Terwijl de noodzaak en de techniek voor een botflap setback-techniek bij mannen duidelijk is, zijn de plaats van de incisie en het resulterende litteken belangrijke overwegingen voor een aanvaardbare afweging. Veel mannen hebben kort haar, terugwijkende haarlijnen of zijn helemaal kaal en het gebruik van een traditionele coronale incisie moet vóór de operatie grondig worden besproken. Sommige mannen vinden dat een dergelijke ingreep de moeite waard is. Maar sommige mannen zullen van de operatie afzien als ze voor die keuze worden gesteld. Bij mannen met redelijk diepe horizontale huidrimplijnen of littekens kan een wenkbrauwbotreductie directer worden uitgevoerd.
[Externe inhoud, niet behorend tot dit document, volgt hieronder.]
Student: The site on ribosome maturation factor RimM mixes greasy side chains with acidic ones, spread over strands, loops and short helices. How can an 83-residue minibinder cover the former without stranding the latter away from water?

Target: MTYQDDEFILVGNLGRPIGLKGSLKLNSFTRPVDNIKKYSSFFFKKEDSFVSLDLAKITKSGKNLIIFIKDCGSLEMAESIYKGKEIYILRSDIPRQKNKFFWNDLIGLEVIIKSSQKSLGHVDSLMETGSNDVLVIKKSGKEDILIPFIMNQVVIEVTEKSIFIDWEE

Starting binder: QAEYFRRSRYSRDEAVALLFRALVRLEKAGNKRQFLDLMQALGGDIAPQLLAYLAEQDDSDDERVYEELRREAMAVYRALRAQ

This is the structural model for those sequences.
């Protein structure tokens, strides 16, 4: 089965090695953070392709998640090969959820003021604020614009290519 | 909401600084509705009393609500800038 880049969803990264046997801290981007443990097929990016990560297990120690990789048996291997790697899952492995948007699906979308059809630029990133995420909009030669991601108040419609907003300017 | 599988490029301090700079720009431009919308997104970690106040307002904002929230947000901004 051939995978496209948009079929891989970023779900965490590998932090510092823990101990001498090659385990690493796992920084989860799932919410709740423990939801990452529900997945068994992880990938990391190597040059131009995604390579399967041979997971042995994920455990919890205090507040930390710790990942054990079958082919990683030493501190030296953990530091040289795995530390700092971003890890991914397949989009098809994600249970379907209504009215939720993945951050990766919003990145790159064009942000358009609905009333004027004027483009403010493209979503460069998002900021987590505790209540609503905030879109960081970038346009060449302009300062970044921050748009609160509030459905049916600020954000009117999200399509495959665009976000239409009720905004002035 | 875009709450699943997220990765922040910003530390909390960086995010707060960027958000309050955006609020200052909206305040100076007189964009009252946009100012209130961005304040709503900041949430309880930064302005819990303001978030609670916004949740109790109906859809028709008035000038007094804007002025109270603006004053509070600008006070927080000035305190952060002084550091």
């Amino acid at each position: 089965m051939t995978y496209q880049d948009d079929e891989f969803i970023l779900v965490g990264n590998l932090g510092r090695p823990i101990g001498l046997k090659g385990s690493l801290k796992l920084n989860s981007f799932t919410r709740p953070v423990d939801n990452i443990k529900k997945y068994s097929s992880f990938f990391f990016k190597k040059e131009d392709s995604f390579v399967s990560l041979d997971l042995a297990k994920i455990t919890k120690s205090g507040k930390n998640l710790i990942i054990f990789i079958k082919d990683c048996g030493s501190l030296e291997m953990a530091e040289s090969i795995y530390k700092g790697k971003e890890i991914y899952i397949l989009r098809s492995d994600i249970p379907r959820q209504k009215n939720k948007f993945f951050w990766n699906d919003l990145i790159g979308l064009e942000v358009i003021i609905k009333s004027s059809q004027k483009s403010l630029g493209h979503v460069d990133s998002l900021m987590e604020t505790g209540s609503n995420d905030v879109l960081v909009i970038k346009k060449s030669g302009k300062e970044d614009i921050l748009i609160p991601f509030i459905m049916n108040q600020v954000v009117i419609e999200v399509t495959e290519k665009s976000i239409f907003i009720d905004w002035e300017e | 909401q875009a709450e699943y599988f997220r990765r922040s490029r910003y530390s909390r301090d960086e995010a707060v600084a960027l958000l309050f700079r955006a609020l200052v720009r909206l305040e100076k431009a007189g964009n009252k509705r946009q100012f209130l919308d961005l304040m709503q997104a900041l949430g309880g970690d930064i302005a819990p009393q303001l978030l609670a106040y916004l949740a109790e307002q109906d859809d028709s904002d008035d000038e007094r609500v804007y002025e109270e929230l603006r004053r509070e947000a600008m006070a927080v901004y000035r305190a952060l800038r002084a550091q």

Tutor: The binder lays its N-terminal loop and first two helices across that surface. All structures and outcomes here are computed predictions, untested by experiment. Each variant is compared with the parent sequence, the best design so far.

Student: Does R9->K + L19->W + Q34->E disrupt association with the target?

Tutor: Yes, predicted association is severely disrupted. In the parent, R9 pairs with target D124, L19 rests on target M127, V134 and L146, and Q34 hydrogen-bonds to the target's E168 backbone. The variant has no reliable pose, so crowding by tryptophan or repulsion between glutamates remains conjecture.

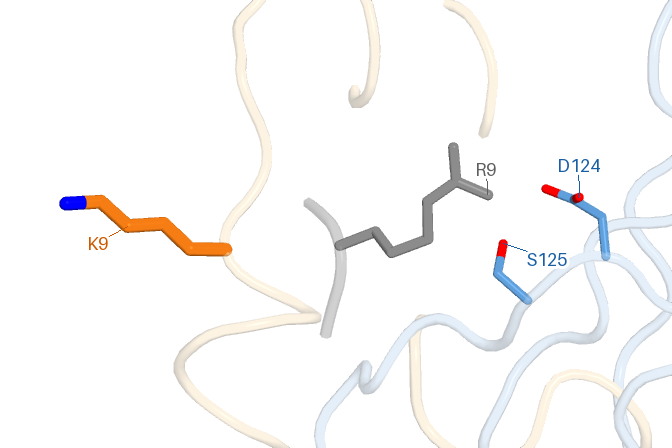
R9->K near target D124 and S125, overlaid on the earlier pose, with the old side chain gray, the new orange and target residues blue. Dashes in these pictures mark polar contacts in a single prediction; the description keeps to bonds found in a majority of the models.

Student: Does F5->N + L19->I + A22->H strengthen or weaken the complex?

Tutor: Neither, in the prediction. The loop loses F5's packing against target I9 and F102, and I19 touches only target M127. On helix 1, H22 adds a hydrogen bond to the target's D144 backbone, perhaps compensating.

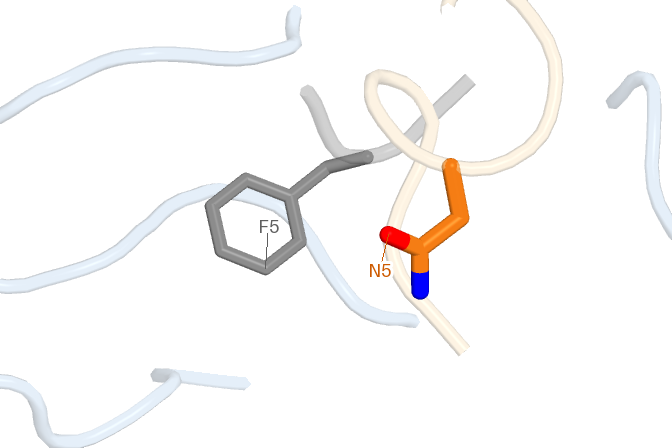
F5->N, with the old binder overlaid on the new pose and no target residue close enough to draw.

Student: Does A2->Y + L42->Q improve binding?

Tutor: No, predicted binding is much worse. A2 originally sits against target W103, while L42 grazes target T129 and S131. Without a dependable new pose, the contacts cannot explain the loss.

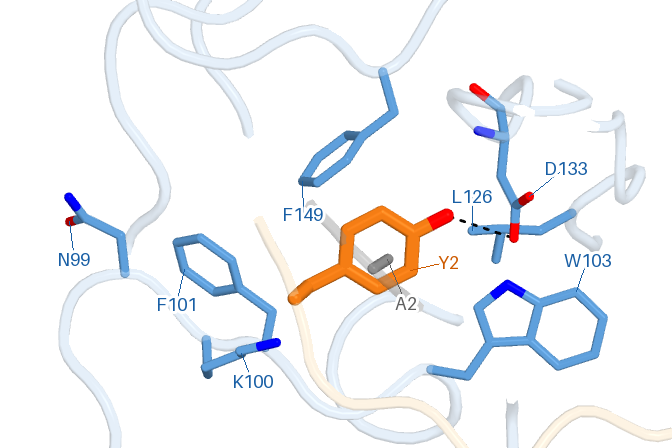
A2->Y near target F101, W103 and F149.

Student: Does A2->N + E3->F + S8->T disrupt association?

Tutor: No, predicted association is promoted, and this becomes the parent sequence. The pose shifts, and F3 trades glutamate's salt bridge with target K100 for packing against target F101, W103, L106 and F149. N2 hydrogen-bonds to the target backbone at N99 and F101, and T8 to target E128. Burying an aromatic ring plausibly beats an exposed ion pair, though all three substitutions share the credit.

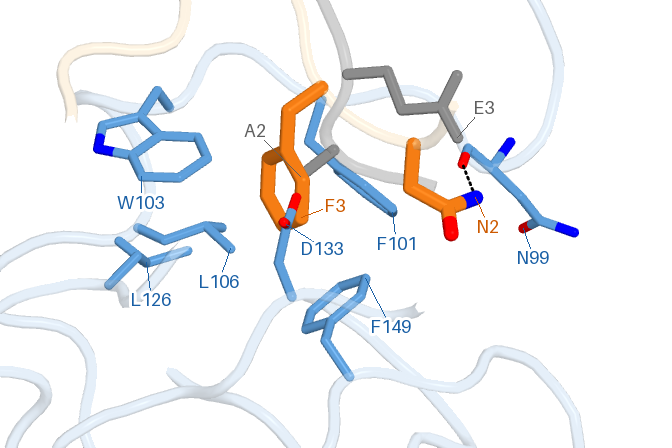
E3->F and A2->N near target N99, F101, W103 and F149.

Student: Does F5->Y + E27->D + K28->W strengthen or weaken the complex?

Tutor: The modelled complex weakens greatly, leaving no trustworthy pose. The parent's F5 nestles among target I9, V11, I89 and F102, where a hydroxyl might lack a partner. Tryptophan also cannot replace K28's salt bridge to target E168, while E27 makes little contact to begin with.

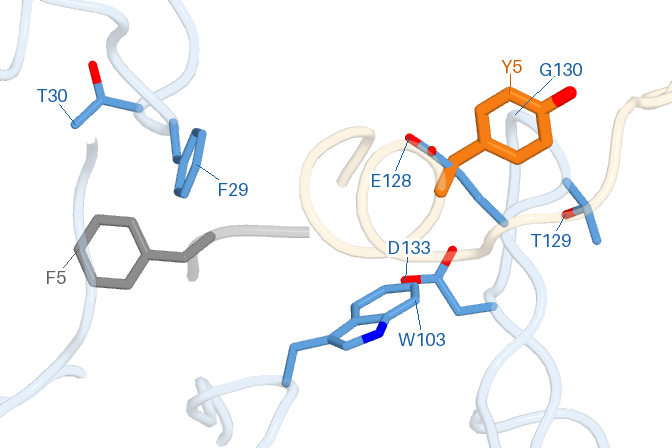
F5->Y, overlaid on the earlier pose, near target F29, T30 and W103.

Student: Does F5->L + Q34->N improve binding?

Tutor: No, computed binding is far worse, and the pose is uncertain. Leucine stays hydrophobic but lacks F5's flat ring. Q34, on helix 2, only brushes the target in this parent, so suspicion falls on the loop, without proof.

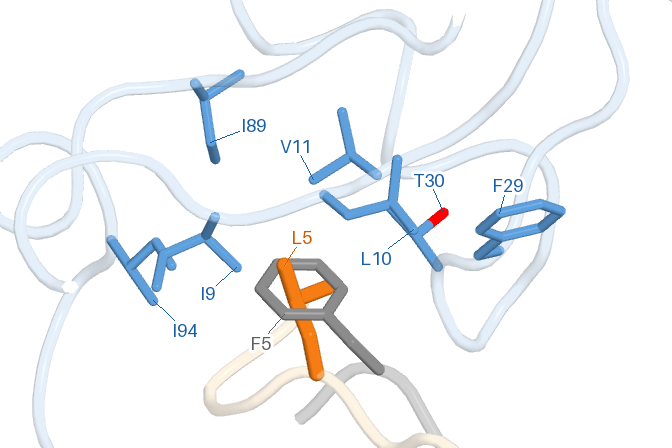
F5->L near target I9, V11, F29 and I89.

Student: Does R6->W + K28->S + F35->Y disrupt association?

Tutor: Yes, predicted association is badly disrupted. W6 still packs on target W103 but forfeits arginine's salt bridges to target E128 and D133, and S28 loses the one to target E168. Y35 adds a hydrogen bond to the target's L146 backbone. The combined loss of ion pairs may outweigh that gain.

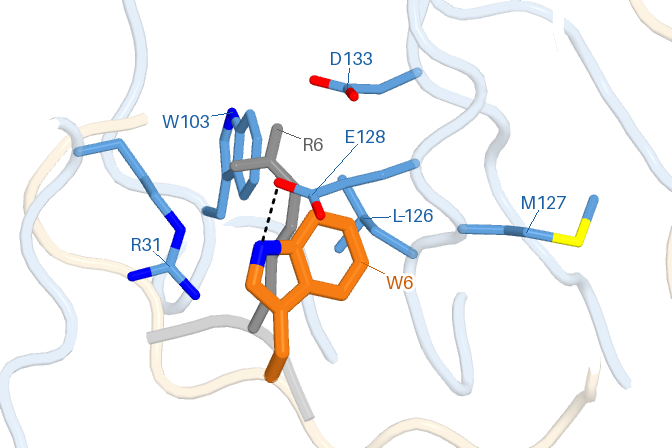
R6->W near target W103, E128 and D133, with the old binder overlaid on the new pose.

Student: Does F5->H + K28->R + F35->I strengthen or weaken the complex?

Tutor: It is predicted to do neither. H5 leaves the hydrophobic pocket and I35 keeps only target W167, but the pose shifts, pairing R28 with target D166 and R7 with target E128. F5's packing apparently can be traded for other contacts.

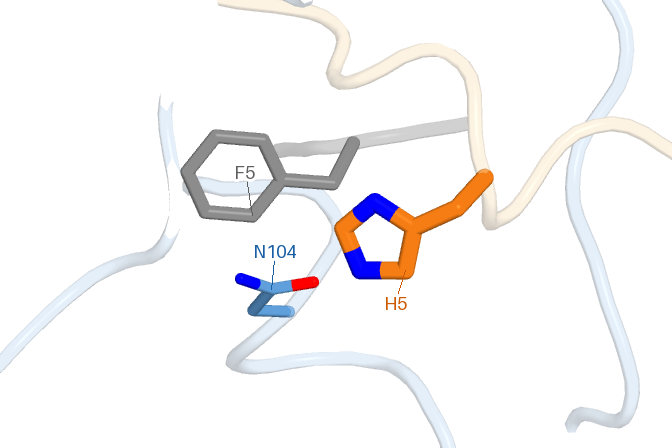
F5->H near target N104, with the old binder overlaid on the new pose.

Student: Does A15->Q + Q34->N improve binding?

Daarbij kan meestal een zenuwsparende techniek worden toegepast zonder dat de mogelijkheid om de botflap te verwijderen en terug te plaatsen in het gedrang komt.
Gezien de moeilijke beslissing over de plaats van de incisie bij veel mannen, moet preoperatief een andere techniek van “wenkbrauwbotverkleining” worden overwogen. Evaluatie van de helling van het voorhoofd boven de wenkbrauwbeenderen moet altijd worden overwogen. Hierbij wordt nagegaan of de wenkbrauwen alleen maar uitsteken, of het werkelijk het voorhoofd is dat te ver naar achteren is gekanteld, dan wel of het om een combinatie van voorhoofdsvorm gaat. Er moet een preoperatieve computerbeeldvorming worden gemaakt om de patiënt te helpen zien wat er het beste uitziet met veranderingen in wenkbrauwverkleining, voorhoofdsvergroting of beide procedures gecombineerd.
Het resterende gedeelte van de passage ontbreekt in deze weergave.